The above is only one of the many ways employees have been traditionally lowballed into lower worth than they would have if money and status weren't part of the equation. 

Giulio Tremonti's infamous remark in 2010 on the role of culture that eventually evolved into "con la cultura non si mangia" spells it all. In 2014, Obama encouraged students to pursue economics, not art history. Politics aside, there is certain truth to what both men preach. If wealth and fame are what one is pursuing, avoid the arts and culture. 

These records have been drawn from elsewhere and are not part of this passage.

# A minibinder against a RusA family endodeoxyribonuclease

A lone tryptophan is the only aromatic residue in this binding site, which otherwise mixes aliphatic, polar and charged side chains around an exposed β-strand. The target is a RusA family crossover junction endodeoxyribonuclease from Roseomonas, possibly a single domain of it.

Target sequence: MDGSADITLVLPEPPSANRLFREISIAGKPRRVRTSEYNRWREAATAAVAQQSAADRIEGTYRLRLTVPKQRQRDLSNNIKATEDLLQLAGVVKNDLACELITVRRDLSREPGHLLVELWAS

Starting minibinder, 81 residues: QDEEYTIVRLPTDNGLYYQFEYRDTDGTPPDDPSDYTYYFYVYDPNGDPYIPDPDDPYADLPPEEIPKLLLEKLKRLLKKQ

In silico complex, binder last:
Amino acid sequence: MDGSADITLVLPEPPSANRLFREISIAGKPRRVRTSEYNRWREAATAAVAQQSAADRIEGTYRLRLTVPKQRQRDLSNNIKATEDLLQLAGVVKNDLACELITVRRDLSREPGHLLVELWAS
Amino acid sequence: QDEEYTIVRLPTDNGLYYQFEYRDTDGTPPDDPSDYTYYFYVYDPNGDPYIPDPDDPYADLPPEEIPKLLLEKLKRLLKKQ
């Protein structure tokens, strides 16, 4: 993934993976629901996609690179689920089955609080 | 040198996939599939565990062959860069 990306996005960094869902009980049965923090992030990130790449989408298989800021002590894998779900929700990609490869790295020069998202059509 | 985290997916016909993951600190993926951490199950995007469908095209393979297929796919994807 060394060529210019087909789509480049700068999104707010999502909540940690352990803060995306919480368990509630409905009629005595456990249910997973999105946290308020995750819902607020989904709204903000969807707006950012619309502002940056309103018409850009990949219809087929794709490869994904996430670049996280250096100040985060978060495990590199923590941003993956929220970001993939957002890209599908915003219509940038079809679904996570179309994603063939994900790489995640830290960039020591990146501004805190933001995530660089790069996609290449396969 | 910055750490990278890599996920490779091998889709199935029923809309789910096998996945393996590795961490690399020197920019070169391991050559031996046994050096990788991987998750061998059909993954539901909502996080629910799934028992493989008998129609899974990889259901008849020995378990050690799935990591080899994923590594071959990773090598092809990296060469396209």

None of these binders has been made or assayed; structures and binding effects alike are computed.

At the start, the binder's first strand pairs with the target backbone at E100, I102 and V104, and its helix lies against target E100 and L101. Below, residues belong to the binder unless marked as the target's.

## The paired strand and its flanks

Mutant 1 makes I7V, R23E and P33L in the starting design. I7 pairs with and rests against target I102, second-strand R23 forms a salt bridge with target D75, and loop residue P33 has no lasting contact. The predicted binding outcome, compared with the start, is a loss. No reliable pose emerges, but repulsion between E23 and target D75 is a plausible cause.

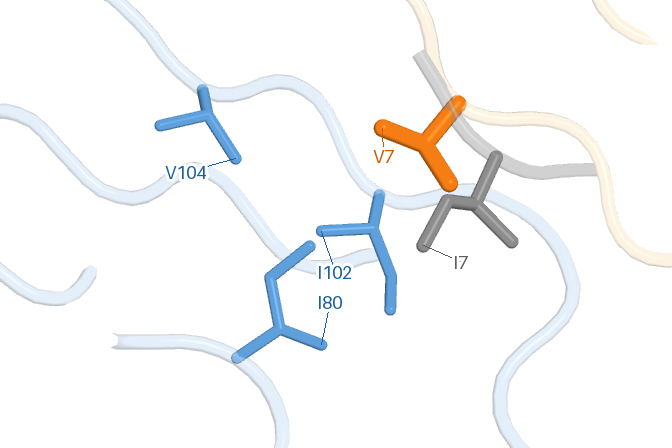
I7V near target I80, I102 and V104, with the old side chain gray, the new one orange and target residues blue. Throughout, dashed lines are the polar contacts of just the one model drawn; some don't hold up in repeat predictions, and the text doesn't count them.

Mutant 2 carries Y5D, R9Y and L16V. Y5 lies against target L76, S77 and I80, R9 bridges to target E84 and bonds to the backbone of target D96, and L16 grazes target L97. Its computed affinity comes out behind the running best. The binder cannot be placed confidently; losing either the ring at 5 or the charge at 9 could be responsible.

I'm not talking about the top few percent of artistes/celebrities because naturally, most will not become the next Jay-Z or Wiz Khalifa. In fact, neither of them sat through countless hours of lectures or crammed for pointless exams and most importantly, never took out an eye-watering amount of loan to foot exorbitant tuition fees to learn how to make music and rap. 

At best, an average arts graduate will end up not being an artist, musician, museum curator, archaeologist etc.—whatever they naively thought they'd fulfil their lofty life dreams doing for the rest of their smooth-sailing lives after graduation. 

Most would end up in an unrelated field in support/administrative roles to scientists, engineers, lawyers, doctors etc. and be paid half or less of the salaries the protagonists in these work settings are getting. Of course, this is in spite of the fact that in most cases, they attended university an equal number of years (4 years with honours), with comparable number of years in work experience. 

This is the second group which I can name commonly getting lowballed.

Lowballing does not happen across the board. Lowballing happens only when employers know they can. And this, unfortunately, happens on the rung where most actual work is done, where supply outstrips the demand, where knowledge acquired is not quantifiable, and ultimately, where employers can sniff desperation.

"Yet it [the pandemic] has also refocused the minds of global leaders on the fundamental value of human life, human potential and human livelihoods. This is the window of opportunity to invest in our most precious asset: our human capital," says the Commentary article. No, this is at best idealistic and at worst out-of-touch with reality. 

In actual fact, only those who experience a challenge to their self-worth on a daily basis will constantly be reminded of this glaring fact. As the pandemic winds down, the rest will retreat back into their cushy corporate swivel chairs sufficient to put them through their lives without having to question too much.